Start of Provided entries

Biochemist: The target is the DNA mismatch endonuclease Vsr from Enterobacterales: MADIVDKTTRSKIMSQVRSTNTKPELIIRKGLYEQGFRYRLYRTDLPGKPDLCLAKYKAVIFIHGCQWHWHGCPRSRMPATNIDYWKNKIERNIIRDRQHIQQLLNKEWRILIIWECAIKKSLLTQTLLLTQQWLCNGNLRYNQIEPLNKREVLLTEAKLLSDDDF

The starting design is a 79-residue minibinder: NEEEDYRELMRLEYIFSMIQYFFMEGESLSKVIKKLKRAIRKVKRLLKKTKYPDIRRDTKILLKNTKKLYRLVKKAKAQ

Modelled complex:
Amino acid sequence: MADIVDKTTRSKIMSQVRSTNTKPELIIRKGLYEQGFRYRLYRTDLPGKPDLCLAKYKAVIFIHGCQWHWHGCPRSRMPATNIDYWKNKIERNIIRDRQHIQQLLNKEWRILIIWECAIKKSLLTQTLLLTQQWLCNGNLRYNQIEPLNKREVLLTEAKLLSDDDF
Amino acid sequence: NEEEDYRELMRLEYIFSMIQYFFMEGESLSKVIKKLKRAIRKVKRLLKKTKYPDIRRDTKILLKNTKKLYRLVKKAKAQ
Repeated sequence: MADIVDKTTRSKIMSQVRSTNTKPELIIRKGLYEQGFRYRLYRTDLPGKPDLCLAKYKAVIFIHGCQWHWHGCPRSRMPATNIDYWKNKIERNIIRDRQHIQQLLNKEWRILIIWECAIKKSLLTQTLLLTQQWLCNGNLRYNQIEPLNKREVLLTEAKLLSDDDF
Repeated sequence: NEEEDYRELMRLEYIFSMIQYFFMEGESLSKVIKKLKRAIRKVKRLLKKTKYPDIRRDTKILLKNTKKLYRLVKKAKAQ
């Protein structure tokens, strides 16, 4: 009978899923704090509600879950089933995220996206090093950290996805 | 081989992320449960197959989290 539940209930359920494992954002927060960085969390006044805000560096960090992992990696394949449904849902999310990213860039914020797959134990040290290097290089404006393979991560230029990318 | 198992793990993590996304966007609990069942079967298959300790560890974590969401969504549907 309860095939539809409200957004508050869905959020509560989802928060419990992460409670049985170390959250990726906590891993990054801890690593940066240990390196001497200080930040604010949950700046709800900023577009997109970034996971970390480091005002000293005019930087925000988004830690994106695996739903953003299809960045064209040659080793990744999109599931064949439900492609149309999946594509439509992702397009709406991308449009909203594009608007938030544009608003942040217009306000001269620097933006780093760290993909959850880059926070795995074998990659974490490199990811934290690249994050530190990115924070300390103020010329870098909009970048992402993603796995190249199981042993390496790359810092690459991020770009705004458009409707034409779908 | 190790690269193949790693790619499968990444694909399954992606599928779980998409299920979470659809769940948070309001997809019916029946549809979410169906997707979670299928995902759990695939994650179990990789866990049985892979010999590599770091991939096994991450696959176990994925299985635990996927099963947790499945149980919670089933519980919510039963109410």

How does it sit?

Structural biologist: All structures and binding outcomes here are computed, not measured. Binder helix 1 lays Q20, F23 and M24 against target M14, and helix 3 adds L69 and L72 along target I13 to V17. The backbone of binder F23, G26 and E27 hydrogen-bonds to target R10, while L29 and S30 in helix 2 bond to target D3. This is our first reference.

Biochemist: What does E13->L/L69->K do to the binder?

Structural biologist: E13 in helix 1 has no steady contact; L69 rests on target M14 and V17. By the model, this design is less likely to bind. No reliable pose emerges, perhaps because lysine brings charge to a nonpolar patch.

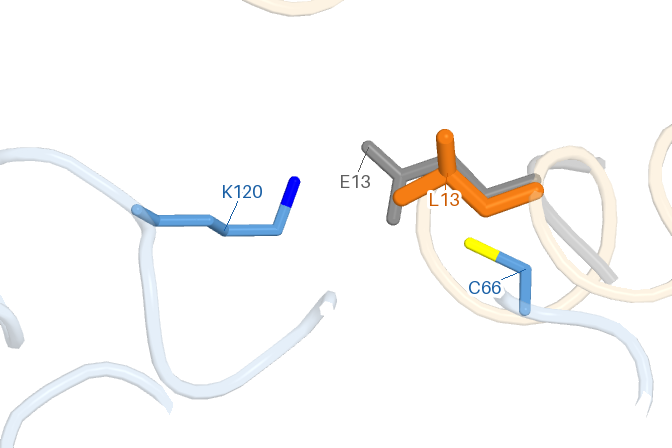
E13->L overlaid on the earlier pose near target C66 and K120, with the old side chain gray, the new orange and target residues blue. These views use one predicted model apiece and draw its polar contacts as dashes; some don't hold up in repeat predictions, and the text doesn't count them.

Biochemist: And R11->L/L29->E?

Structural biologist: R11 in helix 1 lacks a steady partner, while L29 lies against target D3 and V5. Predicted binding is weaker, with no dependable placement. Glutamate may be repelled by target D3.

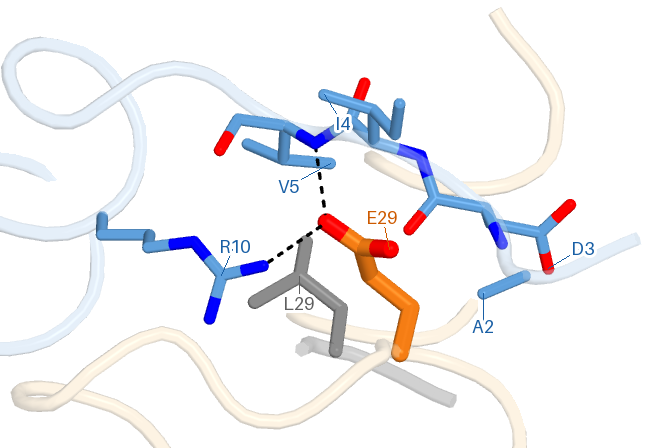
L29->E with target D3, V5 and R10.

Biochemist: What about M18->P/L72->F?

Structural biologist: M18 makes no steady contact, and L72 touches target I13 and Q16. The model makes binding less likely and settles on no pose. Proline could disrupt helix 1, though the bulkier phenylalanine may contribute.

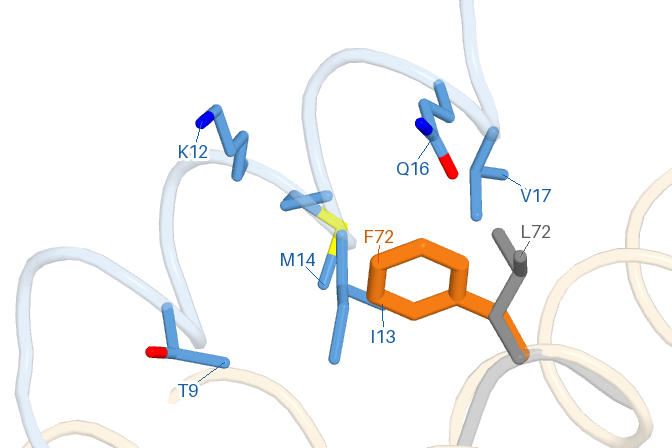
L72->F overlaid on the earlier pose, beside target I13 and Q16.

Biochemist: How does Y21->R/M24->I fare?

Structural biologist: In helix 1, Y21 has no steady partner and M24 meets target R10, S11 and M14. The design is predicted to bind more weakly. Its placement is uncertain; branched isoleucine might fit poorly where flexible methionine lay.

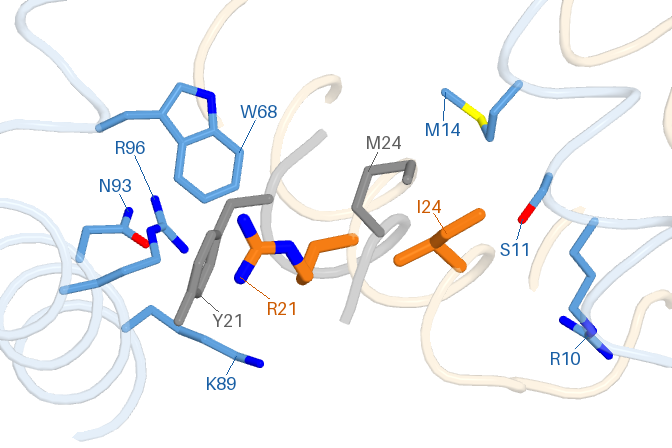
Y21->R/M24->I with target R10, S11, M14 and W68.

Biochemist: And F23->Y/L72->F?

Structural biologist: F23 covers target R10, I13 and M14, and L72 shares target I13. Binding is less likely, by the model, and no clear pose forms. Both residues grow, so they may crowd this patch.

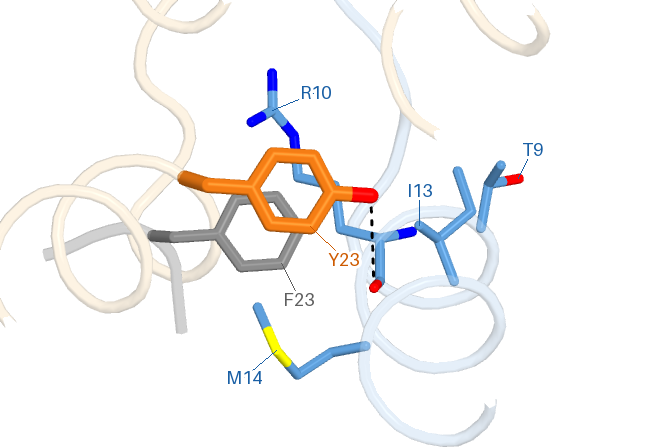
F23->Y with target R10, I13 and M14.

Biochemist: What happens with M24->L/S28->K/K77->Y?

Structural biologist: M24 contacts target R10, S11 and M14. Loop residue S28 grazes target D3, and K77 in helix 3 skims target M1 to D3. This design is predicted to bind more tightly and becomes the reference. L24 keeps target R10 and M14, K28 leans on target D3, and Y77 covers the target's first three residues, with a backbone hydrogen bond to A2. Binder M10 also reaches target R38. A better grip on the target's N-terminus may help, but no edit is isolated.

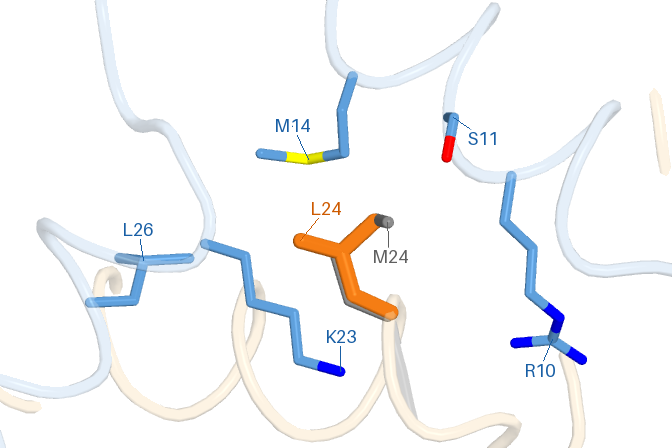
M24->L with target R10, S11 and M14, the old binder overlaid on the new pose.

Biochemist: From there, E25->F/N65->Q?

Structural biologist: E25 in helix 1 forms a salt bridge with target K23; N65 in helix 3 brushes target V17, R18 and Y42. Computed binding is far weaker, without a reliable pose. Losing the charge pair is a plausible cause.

End of Provided entries

## [Assignment]
In the listing above, find the line with "L29->E with target D3, V5 and R10." and the line with "L72->F overlaid on". Output both, plus every line between them, and no pictures.

## [Written answer]
L29->E with target D3, V5 and R10.

Biochemist: What about M18->P/L72->F?

Structural biologist: M18 makes no steady contact, and L72 touches target I13 and Q16. The model makes binding less likely and settles on no pose. Proline could disrupt helix 1, though the bulkier phenylalanine may contribute.

L72->F overlaid on the earlier pose, beside target I13 and Q16.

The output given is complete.